>>>

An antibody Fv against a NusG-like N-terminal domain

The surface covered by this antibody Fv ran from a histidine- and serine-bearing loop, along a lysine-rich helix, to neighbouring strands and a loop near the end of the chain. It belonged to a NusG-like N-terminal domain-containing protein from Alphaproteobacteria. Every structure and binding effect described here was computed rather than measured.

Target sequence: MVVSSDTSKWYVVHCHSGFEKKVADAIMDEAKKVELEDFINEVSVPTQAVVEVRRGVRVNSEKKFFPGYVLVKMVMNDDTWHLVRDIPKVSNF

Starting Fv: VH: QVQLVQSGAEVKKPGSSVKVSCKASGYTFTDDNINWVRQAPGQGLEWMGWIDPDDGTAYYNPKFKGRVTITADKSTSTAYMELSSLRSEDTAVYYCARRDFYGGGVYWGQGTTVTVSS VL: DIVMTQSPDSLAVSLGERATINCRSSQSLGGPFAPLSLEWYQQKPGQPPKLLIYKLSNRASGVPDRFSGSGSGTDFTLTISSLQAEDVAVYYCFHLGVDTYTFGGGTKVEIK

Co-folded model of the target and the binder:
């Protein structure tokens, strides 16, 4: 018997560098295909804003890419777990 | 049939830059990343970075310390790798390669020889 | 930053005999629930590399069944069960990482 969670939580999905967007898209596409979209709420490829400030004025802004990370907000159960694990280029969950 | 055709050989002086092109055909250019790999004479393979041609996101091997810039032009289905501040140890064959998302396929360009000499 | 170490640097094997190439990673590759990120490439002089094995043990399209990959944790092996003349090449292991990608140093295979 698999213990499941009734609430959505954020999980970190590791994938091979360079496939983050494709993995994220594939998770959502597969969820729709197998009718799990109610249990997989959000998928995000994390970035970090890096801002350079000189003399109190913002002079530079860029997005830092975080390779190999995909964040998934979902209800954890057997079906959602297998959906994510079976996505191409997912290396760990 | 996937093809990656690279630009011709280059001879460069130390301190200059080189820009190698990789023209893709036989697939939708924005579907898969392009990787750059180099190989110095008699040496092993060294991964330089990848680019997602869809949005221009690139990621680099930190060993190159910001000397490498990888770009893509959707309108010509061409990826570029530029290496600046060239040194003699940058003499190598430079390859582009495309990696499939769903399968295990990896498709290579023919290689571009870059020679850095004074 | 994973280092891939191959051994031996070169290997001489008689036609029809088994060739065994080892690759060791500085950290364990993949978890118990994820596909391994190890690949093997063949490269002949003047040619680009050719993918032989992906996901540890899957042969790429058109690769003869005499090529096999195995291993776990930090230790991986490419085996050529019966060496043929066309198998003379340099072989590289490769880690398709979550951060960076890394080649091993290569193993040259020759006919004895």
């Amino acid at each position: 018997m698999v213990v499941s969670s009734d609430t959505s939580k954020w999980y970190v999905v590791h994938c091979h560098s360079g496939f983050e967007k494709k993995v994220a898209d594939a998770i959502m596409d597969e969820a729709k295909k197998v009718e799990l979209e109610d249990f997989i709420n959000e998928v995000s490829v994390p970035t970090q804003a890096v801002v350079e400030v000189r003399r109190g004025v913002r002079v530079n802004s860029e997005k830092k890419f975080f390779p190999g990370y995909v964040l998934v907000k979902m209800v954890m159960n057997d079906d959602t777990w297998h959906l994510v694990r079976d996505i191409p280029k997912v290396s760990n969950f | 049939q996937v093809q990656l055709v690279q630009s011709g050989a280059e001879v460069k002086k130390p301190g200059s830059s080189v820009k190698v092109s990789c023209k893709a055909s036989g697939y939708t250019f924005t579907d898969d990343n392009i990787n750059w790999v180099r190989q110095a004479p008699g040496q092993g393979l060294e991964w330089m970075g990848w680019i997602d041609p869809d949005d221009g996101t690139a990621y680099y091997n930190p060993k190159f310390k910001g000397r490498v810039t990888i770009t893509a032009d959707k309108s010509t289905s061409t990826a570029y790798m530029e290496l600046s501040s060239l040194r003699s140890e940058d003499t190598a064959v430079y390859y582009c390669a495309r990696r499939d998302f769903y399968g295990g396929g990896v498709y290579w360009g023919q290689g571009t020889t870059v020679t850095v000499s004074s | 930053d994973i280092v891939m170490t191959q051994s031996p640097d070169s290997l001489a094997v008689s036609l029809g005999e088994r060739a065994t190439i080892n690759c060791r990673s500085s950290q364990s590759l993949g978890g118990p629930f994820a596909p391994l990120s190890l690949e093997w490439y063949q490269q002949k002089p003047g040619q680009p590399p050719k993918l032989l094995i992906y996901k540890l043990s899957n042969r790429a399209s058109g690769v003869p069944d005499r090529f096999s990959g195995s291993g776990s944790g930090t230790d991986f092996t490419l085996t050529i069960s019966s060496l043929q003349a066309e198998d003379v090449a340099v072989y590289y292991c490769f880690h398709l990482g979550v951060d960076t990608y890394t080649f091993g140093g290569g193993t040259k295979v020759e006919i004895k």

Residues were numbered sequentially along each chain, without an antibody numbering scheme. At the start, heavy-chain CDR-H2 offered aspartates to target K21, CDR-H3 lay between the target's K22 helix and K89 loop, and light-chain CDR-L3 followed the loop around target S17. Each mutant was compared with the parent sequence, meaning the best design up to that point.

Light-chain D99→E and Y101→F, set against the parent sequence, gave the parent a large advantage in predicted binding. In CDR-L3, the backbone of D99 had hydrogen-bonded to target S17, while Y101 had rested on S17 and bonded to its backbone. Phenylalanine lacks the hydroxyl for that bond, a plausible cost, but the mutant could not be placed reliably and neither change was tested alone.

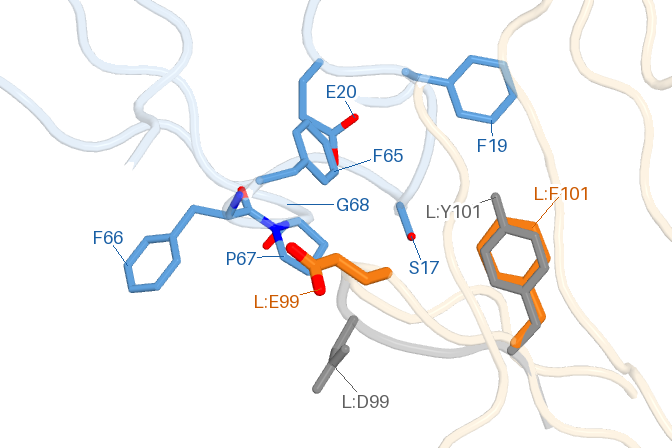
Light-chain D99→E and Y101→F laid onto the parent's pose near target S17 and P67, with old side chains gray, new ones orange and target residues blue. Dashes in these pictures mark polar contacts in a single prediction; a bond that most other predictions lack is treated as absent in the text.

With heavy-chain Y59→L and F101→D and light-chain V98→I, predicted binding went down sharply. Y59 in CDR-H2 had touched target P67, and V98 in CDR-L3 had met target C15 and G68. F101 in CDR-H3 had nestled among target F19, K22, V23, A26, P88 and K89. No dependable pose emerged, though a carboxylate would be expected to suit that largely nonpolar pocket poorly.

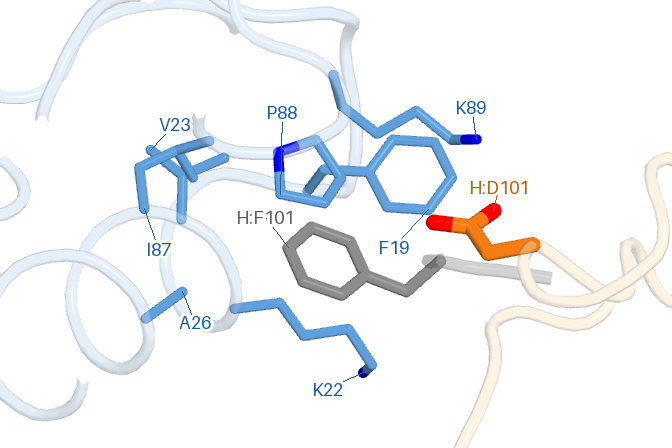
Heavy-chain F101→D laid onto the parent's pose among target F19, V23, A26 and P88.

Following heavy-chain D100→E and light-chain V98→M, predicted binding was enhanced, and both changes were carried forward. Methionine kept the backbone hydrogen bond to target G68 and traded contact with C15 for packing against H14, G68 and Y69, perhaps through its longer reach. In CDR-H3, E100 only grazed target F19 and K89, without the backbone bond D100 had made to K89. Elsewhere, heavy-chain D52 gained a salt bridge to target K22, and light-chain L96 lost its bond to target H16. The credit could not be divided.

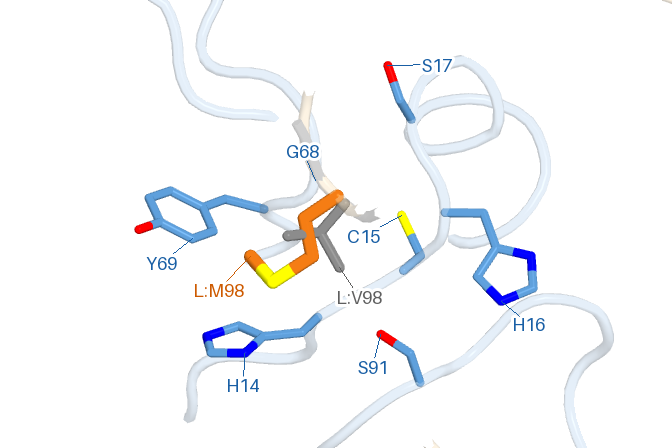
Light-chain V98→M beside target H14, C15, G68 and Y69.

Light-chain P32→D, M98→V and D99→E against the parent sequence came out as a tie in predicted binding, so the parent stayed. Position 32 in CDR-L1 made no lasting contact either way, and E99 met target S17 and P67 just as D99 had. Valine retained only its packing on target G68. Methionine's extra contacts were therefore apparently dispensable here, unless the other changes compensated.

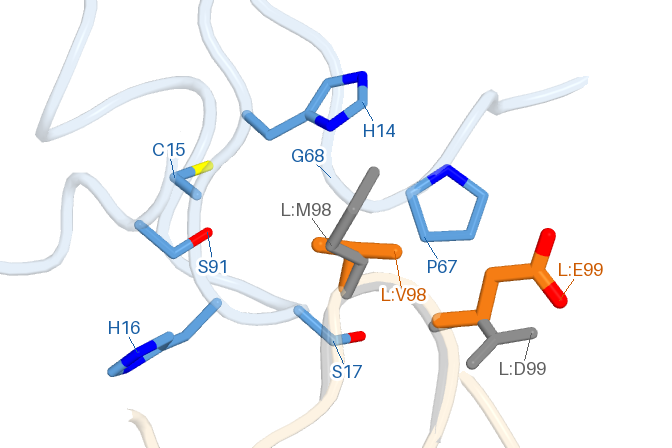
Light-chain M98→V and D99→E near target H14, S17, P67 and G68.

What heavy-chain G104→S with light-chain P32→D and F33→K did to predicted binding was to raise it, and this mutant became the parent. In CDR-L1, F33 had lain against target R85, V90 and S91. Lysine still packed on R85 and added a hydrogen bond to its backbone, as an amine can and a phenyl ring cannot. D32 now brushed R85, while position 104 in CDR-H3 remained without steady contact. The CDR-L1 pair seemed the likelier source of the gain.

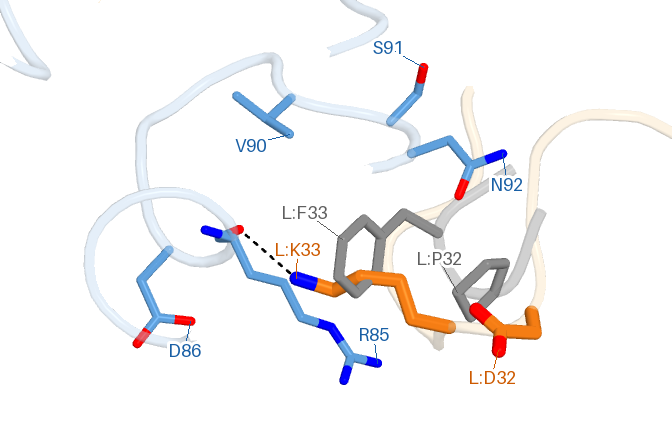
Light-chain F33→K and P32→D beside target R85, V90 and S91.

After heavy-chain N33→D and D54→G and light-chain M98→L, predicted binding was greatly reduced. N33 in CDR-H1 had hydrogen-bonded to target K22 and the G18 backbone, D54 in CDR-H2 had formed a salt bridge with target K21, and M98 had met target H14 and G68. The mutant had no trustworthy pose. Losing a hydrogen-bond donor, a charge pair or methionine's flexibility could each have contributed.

<<<

## TASK BRIEF
Reproduce only the lines from the top of the material through the one bearing "The surface covered", each exactly as it stands.

## FINISHED TASK
An antibody Fv against a NusG-like N-terminal domain

The surface covered by this antibody Fv ran from a histidine- and serine-bearing loop, along a lysine-rich helix, to neighbouring strands and a loop near the end of the chain. It belonged to a NusG-like N-terminal domain-containing protein from Alphaproteobacteria. Every structure and binding effect described here was computed rather than measured.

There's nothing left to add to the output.